Where does your salary rank?
Enter a salary and see what percentile it would land in among Canada’s disclosed public-sector earners. The comparison uses each province’s most recent salary disclosure (its “Sunshine List”), so it reflects real, government-published compensation data.
How the calculator works
Canadian provinces publish the names, employers, job titles, and pay of public-sector employees who earn above a disclosure threshold each year. This tool takes the salary you enter and finds where it falls within that distribution for the province you choose, returning the percentile and how many disclosed employees out-earn it. Because the data only covers employees above each province’s threshold, the percentile compares you against disclosed (higher-earning) public servants — not against every worker in the province.

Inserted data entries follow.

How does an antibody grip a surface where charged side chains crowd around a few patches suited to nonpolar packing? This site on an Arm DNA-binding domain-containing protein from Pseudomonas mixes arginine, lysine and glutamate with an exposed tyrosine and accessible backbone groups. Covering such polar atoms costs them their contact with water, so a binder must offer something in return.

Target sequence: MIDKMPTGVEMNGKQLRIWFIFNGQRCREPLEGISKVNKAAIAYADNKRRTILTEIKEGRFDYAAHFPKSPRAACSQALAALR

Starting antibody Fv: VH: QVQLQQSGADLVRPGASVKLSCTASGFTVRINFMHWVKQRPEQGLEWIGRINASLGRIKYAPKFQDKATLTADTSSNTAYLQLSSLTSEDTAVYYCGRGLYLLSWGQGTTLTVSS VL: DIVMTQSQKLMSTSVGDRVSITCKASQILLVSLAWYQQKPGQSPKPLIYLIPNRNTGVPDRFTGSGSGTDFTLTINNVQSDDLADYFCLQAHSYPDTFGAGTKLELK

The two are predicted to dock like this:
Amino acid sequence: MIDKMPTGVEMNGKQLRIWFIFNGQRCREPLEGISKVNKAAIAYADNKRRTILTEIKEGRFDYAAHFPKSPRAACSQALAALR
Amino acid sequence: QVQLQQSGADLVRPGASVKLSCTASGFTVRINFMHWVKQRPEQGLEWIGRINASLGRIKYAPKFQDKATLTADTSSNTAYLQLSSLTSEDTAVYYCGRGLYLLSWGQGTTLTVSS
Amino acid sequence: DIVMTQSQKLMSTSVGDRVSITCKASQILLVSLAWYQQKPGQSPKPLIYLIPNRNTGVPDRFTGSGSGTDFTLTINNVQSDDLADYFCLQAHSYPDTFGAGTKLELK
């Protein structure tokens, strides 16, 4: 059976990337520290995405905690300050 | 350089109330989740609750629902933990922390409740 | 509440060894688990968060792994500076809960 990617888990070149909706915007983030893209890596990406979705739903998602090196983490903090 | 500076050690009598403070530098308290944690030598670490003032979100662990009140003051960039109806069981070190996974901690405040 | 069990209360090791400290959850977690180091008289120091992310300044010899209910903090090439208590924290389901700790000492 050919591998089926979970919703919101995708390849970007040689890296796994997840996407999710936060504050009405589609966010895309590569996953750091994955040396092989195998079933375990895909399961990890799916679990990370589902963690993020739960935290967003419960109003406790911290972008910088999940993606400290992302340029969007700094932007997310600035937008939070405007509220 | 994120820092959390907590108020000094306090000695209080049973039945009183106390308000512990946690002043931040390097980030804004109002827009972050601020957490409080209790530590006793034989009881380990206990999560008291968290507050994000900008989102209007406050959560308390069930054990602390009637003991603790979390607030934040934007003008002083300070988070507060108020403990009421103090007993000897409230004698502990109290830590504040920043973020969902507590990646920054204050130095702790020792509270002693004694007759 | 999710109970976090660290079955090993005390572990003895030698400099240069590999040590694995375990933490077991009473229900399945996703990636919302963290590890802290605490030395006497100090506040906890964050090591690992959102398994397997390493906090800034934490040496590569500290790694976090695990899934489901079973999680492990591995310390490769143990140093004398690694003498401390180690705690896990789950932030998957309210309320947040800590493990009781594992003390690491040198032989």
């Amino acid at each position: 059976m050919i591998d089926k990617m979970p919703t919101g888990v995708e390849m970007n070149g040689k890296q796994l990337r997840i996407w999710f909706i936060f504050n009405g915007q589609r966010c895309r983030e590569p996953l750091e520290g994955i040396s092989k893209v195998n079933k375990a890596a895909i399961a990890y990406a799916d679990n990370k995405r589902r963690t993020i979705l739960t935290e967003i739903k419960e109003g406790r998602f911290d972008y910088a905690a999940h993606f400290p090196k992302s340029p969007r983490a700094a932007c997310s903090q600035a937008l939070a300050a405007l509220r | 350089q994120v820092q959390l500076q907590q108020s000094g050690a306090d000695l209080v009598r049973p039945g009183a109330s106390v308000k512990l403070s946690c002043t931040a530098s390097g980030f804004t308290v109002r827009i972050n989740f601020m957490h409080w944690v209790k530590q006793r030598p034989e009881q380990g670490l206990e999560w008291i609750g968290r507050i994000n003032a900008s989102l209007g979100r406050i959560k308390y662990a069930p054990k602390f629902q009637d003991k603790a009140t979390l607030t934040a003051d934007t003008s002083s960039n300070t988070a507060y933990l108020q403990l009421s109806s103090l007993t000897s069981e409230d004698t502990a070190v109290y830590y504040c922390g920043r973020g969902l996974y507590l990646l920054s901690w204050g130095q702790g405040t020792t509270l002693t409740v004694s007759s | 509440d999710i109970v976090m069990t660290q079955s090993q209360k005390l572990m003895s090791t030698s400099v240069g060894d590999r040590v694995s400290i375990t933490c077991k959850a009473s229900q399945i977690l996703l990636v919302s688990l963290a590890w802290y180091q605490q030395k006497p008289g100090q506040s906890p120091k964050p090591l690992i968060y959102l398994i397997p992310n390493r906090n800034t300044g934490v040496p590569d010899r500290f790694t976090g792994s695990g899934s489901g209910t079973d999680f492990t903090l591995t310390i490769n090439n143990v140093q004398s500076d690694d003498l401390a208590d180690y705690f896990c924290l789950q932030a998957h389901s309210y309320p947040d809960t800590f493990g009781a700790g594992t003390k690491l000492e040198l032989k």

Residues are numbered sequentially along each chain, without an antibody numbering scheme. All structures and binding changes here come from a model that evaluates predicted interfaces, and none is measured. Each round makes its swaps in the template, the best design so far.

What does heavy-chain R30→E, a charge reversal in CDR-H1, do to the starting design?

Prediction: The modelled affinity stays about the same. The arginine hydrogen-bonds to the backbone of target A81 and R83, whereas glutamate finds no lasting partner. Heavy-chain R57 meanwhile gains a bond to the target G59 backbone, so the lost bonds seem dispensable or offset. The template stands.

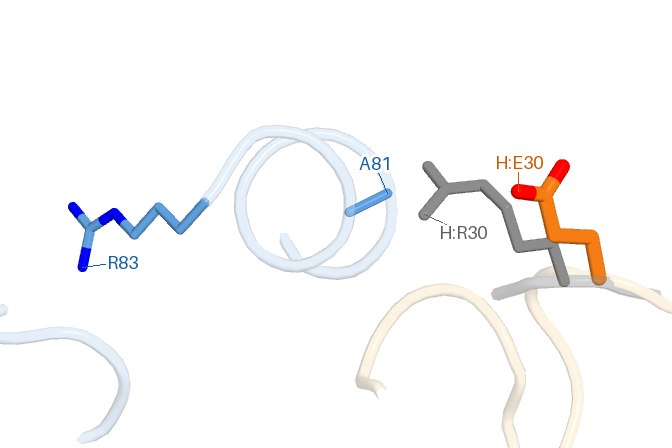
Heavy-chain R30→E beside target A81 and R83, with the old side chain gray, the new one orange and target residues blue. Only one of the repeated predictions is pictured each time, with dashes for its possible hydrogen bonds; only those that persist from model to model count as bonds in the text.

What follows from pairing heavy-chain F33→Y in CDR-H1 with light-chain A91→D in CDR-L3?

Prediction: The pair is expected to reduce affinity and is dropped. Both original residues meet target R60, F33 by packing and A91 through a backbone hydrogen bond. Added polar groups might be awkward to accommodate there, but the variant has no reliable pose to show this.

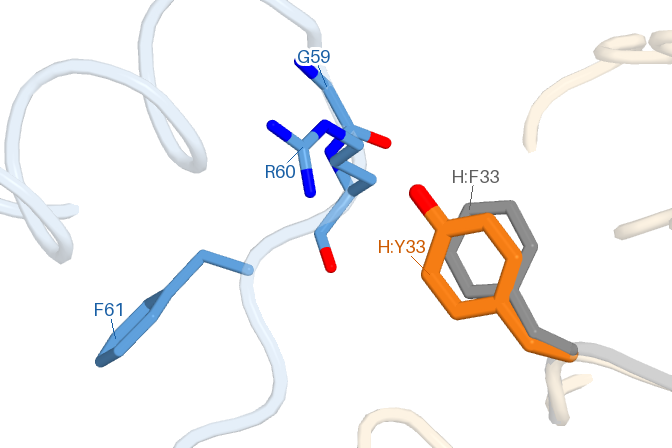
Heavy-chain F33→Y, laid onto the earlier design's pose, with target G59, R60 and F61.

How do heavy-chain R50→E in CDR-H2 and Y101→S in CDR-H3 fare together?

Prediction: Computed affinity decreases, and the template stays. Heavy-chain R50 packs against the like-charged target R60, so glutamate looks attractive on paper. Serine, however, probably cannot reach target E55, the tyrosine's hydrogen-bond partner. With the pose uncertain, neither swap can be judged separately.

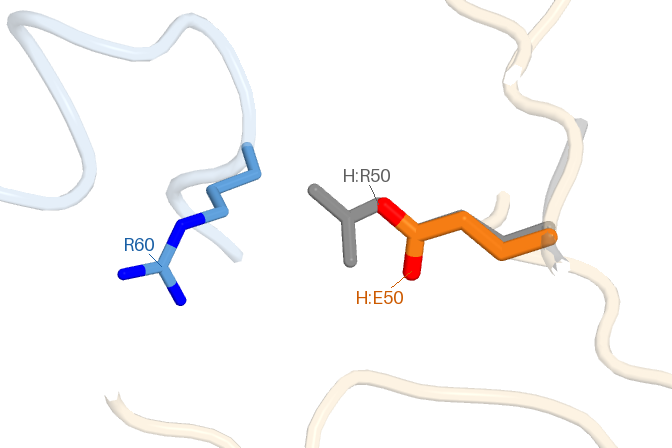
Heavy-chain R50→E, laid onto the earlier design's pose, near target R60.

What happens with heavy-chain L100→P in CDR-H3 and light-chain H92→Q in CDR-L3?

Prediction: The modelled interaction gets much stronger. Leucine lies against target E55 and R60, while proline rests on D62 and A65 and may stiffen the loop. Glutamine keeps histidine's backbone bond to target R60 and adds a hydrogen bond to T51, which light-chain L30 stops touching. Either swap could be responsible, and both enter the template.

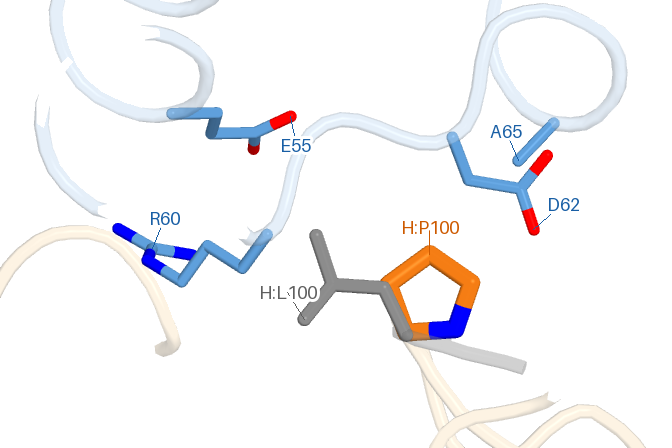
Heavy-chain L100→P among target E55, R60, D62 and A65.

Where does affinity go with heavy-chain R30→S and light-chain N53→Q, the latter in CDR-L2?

Disclosure thresholds by province
Each province sets its own threshold for which salaries become public. Here is the lowest disclosed figure and the number of disclosed employees in the most recent year on record:
- Ontario — $100,000+ threshold, 404,922 disclosed employees (2025).
- British Columbia — $75,000+ threshold, 44,577 disclosed employees (2025).
- Alberta — $125,000+ threshold, 6,511 disclosed employees (2024).
- Manitoba — $85,000+ threshold, 41,495 disclosed employees (2024).
- Newfoundland & Labrador — $100,000+ threshold, 12,597 disclosed employees (2024).
- New Brunswick — $80,000+ threshold, 22,104 disclosed employees (2025).
Salaries are compared against each province’s disclosed figures for the latest available year. Provinces that disclose total compensation or banded ranges (Manitoba, New Brunswick) are compared on those figures. Results are approximate and intended for general comparison only.